Las calles de París eran mías; mi territorio, en octubre de 1936. Epoca de otoño, los calurosos días de verano habían pasado y la suave brisa fría auguraba un invierno riguroso. La vida transcurria en las calles. No había problemas, solo correr, jugar, y cantar. Era feliz.
Una vez caminando, llevando botellas de miel -comanda de mamá- , y mientras se me caía el pantalón apenas ajustado por un cinturón viejo de papá, vi al fotógrafo. Joven, estrafalario, de ojos claros y pelo rubio, no muy alto, chaqueta color caqui y muy flaco. No supe su nombre, pasaran muchos años antes de saberlo. Las fotografías con cámaras móviles no eran comunes en esa época, menos que te sacaran una foto en la calle. Otros niños miraban, envidiaban sanamente, hubieran querido estar en mi lugar. Y en un instante, tomó la foto.

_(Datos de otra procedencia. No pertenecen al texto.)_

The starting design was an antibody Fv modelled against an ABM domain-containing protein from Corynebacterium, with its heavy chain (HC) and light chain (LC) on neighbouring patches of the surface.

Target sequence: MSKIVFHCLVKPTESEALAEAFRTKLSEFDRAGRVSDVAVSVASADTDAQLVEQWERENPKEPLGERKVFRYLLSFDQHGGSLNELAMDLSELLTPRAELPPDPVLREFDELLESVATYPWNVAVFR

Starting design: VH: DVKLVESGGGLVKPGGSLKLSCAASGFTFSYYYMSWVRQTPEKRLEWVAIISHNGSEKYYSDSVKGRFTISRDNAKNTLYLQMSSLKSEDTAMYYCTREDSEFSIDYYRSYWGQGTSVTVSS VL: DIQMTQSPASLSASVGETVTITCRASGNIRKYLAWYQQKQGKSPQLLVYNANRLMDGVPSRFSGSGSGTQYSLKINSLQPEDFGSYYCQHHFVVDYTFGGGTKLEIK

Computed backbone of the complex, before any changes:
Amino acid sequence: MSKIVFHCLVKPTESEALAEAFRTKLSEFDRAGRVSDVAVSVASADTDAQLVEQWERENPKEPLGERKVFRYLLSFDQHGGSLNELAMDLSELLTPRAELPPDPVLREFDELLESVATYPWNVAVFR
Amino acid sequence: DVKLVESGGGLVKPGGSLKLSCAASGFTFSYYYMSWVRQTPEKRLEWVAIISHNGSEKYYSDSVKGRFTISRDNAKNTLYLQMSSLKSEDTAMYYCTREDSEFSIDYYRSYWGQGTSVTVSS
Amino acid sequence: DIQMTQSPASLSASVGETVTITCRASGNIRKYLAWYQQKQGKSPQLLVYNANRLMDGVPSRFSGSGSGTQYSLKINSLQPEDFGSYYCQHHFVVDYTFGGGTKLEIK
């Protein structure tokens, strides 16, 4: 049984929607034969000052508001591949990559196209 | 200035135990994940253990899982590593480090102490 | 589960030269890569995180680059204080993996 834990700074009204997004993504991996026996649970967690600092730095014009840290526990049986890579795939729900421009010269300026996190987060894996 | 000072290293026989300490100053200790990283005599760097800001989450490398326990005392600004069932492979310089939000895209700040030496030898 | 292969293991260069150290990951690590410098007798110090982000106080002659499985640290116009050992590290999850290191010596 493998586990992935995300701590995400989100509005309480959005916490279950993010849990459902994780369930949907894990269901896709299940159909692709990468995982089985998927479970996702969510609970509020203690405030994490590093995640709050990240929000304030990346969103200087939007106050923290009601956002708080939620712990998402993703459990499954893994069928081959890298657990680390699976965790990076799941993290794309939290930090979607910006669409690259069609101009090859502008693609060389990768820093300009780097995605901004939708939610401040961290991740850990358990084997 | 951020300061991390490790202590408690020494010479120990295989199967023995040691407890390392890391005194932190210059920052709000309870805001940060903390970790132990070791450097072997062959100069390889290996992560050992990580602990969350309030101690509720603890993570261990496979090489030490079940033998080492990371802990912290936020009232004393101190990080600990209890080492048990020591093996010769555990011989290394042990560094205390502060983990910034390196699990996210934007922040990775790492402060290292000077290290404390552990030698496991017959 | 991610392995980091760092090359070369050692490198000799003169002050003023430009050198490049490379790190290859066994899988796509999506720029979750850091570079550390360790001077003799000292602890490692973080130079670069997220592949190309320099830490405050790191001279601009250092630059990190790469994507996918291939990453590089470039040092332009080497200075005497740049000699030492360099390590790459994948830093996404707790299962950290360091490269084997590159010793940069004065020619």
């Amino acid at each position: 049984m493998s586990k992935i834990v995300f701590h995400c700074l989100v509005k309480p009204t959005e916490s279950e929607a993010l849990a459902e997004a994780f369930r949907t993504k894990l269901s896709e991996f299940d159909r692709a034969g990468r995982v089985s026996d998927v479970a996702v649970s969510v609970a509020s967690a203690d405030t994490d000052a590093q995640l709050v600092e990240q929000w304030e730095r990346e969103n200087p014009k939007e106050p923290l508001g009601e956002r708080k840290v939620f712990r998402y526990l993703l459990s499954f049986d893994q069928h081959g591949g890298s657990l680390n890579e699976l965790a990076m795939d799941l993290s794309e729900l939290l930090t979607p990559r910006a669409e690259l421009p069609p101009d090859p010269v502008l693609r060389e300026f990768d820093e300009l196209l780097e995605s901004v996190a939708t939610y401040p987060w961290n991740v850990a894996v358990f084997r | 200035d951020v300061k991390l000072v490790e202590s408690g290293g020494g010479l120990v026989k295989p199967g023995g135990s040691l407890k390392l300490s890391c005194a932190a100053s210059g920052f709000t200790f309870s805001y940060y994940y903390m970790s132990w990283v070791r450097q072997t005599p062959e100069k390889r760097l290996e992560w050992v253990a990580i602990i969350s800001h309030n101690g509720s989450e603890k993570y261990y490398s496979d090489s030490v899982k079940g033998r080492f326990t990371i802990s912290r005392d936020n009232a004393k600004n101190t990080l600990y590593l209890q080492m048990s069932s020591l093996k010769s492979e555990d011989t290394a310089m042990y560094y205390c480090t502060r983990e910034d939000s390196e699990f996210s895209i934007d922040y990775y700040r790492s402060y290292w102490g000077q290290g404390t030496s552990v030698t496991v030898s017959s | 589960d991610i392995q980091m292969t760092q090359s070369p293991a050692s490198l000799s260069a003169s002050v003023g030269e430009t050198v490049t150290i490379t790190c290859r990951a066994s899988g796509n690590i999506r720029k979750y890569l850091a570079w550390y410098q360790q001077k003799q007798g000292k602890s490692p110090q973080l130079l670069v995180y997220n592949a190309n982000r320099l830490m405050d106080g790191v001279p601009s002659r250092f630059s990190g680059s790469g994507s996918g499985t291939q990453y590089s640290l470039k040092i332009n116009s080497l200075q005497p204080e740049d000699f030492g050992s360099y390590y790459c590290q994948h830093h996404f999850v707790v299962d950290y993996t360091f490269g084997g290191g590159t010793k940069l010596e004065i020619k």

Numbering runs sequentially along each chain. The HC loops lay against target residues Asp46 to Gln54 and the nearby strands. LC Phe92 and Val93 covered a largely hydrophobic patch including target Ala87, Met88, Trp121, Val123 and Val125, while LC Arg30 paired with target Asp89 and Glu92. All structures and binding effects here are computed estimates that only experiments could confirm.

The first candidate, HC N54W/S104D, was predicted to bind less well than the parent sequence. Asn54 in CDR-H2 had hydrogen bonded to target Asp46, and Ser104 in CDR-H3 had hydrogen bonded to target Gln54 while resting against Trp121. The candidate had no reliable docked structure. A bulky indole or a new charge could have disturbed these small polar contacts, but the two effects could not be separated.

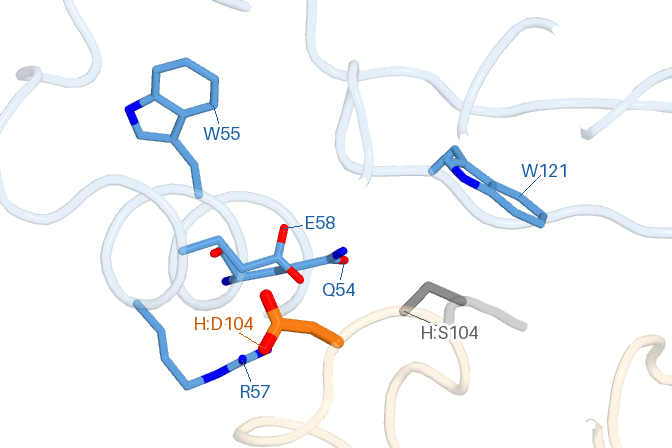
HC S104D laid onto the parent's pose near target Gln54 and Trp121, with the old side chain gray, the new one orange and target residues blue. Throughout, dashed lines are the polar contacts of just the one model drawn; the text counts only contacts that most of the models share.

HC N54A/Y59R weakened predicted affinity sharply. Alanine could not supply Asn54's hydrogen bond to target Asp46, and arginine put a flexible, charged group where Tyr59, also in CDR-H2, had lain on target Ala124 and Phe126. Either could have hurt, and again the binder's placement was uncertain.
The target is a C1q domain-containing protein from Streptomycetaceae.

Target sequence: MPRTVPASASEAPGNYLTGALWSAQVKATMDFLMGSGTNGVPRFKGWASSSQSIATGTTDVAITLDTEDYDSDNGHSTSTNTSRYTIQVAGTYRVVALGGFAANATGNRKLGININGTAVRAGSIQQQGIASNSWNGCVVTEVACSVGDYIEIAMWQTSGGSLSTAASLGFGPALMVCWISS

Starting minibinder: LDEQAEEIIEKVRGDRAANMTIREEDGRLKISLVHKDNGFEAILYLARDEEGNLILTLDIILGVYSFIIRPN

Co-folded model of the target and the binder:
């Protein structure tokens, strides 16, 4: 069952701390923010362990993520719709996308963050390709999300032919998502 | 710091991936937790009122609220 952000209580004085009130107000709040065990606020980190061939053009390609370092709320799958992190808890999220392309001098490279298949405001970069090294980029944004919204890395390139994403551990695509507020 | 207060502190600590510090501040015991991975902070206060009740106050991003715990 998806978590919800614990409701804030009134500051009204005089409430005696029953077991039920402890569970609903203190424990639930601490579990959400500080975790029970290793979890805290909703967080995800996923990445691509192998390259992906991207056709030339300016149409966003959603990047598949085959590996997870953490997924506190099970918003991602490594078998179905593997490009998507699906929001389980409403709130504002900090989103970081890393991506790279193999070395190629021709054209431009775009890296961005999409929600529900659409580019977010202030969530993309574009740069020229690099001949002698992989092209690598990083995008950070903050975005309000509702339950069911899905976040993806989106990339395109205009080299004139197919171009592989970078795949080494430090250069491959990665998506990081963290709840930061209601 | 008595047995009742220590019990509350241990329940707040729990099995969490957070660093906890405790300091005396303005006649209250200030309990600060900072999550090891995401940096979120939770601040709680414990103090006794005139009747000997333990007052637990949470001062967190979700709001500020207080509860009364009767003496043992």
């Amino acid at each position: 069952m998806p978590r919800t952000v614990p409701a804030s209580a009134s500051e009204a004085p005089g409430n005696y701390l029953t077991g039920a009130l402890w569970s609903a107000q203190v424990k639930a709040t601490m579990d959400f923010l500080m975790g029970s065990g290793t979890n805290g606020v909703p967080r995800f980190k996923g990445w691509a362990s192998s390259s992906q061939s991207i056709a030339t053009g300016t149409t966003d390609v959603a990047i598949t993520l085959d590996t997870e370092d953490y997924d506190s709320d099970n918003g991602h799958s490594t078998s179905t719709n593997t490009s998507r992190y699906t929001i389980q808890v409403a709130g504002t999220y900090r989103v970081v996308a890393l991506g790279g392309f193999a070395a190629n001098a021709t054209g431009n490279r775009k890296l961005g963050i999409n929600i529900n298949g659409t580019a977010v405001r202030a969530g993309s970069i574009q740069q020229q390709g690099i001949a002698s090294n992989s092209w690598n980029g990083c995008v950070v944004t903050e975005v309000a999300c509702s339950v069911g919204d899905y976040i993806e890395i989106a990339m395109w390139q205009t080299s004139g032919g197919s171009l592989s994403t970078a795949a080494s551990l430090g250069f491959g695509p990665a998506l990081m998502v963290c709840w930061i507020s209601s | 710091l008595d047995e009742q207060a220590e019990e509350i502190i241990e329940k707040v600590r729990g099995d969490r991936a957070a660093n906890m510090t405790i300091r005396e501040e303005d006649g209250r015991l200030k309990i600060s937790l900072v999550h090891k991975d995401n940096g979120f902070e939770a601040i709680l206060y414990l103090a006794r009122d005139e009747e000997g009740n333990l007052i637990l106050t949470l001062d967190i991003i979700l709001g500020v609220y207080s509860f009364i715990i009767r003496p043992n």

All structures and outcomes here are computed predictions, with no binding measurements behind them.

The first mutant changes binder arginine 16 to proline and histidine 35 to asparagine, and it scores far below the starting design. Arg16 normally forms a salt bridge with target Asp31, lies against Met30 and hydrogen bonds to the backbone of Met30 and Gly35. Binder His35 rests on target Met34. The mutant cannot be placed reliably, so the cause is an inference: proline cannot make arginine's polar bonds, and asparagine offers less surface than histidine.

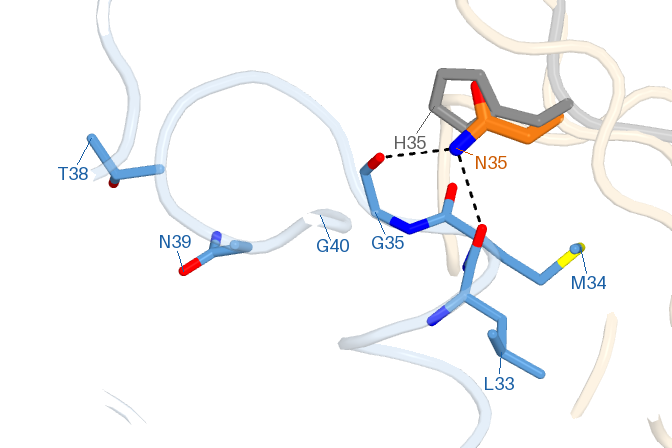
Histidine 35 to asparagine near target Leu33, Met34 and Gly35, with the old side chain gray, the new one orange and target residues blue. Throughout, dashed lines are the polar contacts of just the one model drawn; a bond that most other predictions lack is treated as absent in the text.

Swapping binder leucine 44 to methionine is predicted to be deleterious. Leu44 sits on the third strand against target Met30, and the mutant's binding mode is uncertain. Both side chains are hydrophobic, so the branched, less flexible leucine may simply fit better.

Pasó el tiempo, también la guerra. Cuanta hiel amarga consumida en esos tiempos, muerte, destrucción y horror. Un largo y único invierno hasta que por fin llegaron las miserias de la recuperación. Luego, la batalla perdida de poder olvidar y tratar de ser feliz.
Hoy, París es otra, distinta, no más mi territorio. Los turistas, sus nuevos dueños, disfrutan de monumentos, viejas glorias y ensueños. Hoy, Henry Cartier Bresson, el primer fotógrafo que muestra el valor del instante.